> [EXERCISE GOAL]
Whenever a line below includes the string "What", show it.

> [DATA FOR THIS TASK]
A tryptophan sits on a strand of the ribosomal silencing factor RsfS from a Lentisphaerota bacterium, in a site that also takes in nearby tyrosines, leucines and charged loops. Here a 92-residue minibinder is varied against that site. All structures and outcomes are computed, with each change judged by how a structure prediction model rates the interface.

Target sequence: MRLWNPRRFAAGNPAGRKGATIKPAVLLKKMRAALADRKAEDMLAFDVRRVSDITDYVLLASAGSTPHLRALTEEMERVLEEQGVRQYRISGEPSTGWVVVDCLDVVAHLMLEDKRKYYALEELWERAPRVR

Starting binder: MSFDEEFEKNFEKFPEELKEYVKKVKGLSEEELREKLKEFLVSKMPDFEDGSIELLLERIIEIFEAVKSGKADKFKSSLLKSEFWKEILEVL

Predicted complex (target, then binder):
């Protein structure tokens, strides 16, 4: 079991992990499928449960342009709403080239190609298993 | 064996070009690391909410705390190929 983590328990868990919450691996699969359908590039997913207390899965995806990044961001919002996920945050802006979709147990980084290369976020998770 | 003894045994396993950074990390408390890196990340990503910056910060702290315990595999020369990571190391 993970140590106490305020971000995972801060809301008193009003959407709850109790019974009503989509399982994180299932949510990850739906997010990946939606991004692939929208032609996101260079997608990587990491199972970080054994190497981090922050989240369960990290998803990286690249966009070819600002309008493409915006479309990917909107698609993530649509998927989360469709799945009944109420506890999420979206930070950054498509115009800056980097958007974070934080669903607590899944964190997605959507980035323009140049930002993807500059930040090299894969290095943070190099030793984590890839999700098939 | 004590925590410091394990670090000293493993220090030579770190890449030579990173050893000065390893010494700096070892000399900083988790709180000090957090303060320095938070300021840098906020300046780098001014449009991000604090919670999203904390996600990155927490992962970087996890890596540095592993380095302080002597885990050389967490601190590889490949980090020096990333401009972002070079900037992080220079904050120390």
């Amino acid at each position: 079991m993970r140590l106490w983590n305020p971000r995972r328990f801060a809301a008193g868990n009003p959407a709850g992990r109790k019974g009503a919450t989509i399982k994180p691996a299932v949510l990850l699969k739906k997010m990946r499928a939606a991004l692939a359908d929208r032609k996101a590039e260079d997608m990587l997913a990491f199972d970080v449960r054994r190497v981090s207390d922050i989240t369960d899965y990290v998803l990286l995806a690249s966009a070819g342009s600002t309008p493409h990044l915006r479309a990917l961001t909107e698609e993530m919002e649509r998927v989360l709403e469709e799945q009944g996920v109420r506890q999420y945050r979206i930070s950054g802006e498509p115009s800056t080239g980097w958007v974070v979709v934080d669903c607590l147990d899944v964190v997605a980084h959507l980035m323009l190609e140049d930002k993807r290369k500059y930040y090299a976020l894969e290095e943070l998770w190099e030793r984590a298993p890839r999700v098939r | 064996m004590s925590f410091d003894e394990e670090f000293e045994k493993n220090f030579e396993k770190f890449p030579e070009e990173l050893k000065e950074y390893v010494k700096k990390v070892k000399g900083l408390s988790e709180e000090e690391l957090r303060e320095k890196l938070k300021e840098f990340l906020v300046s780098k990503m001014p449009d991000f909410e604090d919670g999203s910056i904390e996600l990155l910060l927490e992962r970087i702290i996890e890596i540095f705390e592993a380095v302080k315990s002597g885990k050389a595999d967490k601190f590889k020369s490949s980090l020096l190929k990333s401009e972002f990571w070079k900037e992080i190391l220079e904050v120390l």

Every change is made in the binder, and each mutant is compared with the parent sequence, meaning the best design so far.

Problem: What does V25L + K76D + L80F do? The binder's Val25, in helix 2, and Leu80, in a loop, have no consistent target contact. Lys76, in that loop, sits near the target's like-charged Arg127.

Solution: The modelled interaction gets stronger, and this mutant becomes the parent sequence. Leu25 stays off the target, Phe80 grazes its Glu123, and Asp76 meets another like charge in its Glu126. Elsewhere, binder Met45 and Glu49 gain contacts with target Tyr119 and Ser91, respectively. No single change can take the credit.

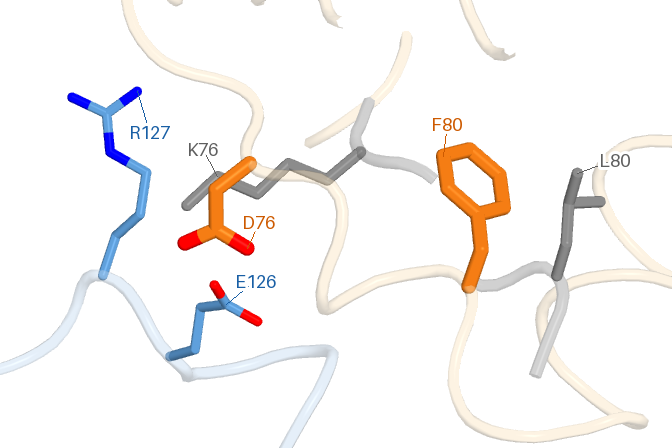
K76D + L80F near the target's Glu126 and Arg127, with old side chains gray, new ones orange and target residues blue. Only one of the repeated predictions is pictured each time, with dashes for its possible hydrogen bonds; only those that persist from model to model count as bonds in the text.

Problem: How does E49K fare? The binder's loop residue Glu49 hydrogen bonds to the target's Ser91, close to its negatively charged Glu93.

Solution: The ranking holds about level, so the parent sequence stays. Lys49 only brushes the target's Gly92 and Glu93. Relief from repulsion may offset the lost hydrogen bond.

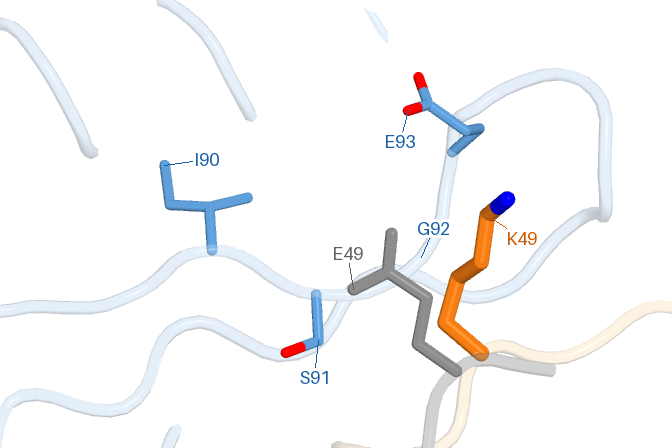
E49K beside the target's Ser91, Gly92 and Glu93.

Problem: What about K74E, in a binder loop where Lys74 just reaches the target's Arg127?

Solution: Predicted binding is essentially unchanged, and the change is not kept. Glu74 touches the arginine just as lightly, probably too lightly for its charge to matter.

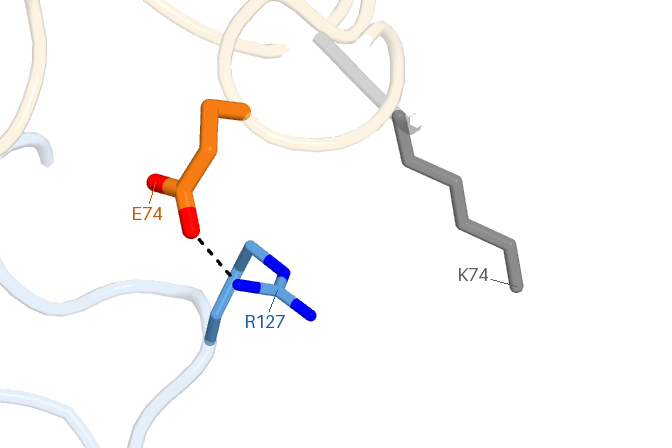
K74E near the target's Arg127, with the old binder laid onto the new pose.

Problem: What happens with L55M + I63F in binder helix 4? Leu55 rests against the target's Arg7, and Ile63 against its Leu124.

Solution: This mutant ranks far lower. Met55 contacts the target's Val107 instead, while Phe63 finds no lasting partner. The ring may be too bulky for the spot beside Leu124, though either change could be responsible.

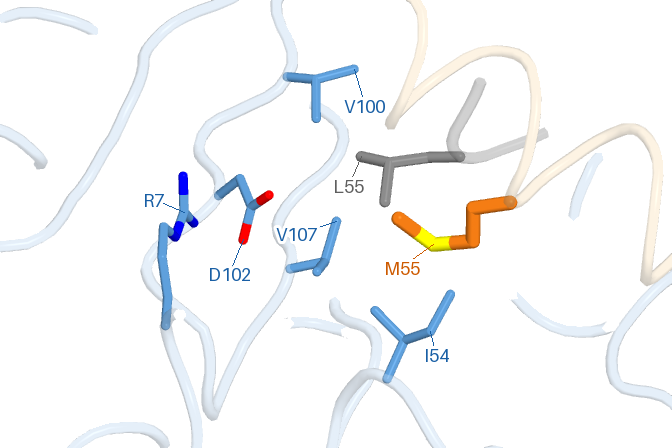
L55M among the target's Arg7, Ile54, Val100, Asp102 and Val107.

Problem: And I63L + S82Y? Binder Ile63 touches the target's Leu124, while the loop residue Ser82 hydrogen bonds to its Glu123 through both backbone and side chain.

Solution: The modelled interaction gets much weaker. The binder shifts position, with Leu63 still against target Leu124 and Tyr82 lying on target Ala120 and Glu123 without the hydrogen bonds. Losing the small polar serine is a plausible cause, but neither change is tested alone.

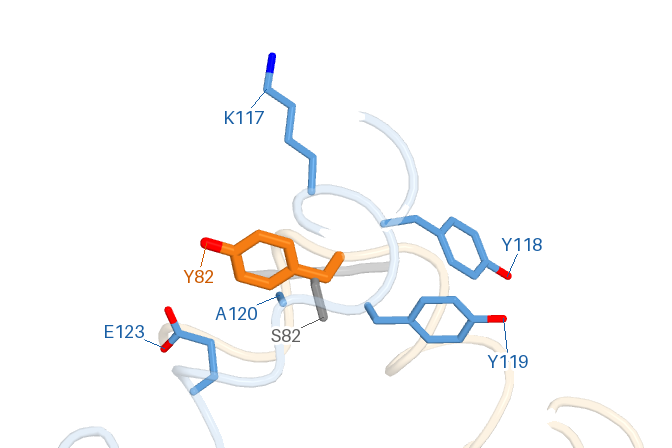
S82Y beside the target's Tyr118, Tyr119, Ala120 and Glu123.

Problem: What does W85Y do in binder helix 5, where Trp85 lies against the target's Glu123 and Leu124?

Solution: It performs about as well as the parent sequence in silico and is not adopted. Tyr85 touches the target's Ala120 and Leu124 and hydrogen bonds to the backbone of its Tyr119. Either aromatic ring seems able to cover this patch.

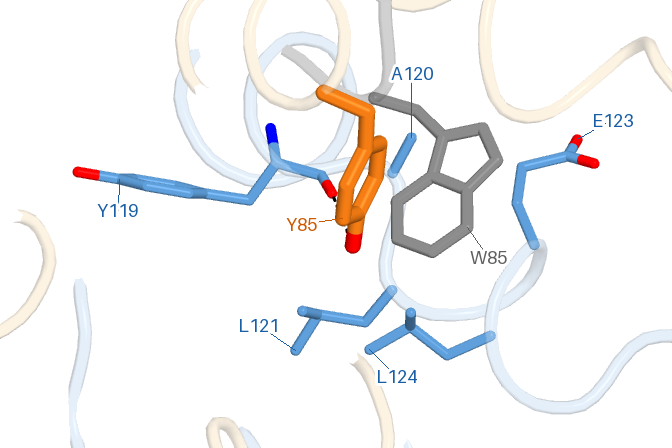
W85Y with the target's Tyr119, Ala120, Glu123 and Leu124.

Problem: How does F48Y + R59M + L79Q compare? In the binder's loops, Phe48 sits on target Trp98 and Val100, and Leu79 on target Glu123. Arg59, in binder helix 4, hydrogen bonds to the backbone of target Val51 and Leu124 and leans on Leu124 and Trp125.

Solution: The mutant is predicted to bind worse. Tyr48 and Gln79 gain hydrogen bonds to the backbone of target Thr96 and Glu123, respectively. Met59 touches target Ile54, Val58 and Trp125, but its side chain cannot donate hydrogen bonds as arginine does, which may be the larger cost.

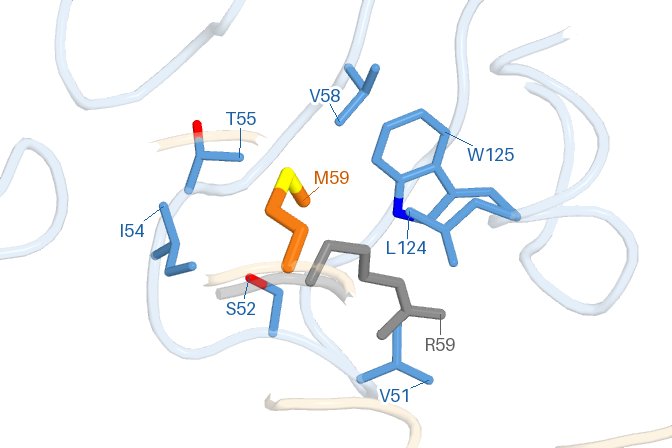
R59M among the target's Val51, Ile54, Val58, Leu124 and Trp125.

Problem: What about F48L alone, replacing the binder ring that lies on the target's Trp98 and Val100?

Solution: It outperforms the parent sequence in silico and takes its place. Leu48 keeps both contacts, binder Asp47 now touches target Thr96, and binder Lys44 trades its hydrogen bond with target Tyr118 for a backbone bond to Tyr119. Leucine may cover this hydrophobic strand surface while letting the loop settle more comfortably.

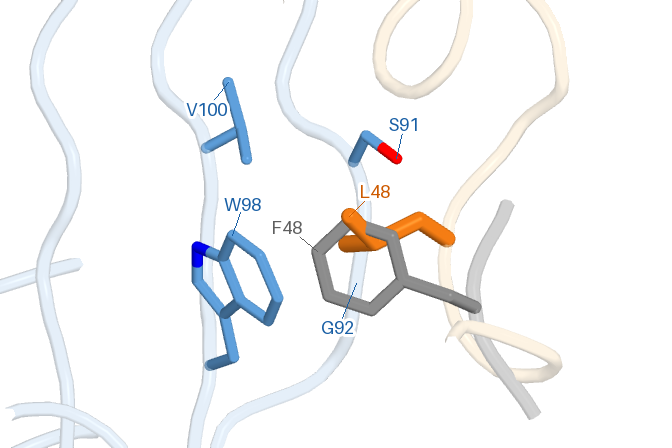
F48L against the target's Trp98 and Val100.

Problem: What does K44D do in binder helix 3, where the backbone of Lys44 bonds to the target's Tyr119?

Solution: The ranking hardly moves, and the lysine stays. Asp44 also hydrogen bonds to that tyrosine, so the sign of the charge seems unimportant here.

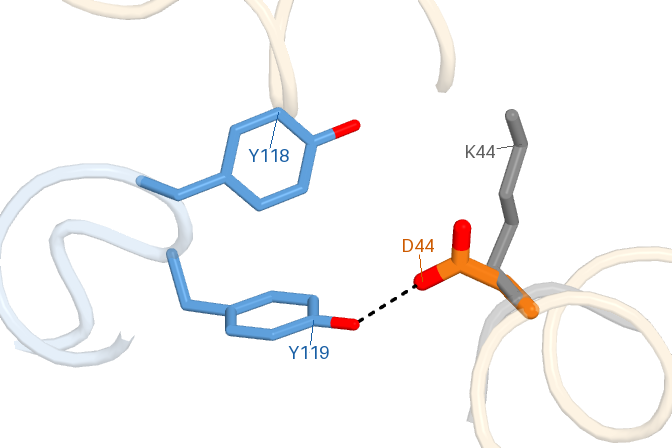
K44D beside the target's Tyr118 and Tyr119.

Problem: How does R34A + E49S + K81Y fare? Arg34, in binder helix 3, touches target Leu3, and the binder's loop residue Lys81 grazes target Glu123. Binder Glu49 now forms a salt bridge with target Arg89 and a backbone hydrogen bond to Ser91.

> [RESULT]
Problem: What does V25L + K76D + L80F do? The binder's Val25, in helix 2, and Leu80, in a loop, have no consistent target contact. Lys76, in that loop, sits near the target's like-charged Arg127.
Problem: What about K74E, in a binder loop where Lys74 just reaches the target's Arg127?
Problem: What happens with L55M + I63F in binder helix 4? Leu55 rests against the target's Arg7, and Ile63 against its Leu124.
Problem: What does W85Y do in binder helix 5, where Trp85 lies against the target's Glu123 and Leu124?
Problem: What about F48L alone, replacing the binder ring that lies on the target's Trp98 and Val100?
Problem: What does K44D do in binder helix 3, where the backbone of Lys44 bonds to the target's Tyr119?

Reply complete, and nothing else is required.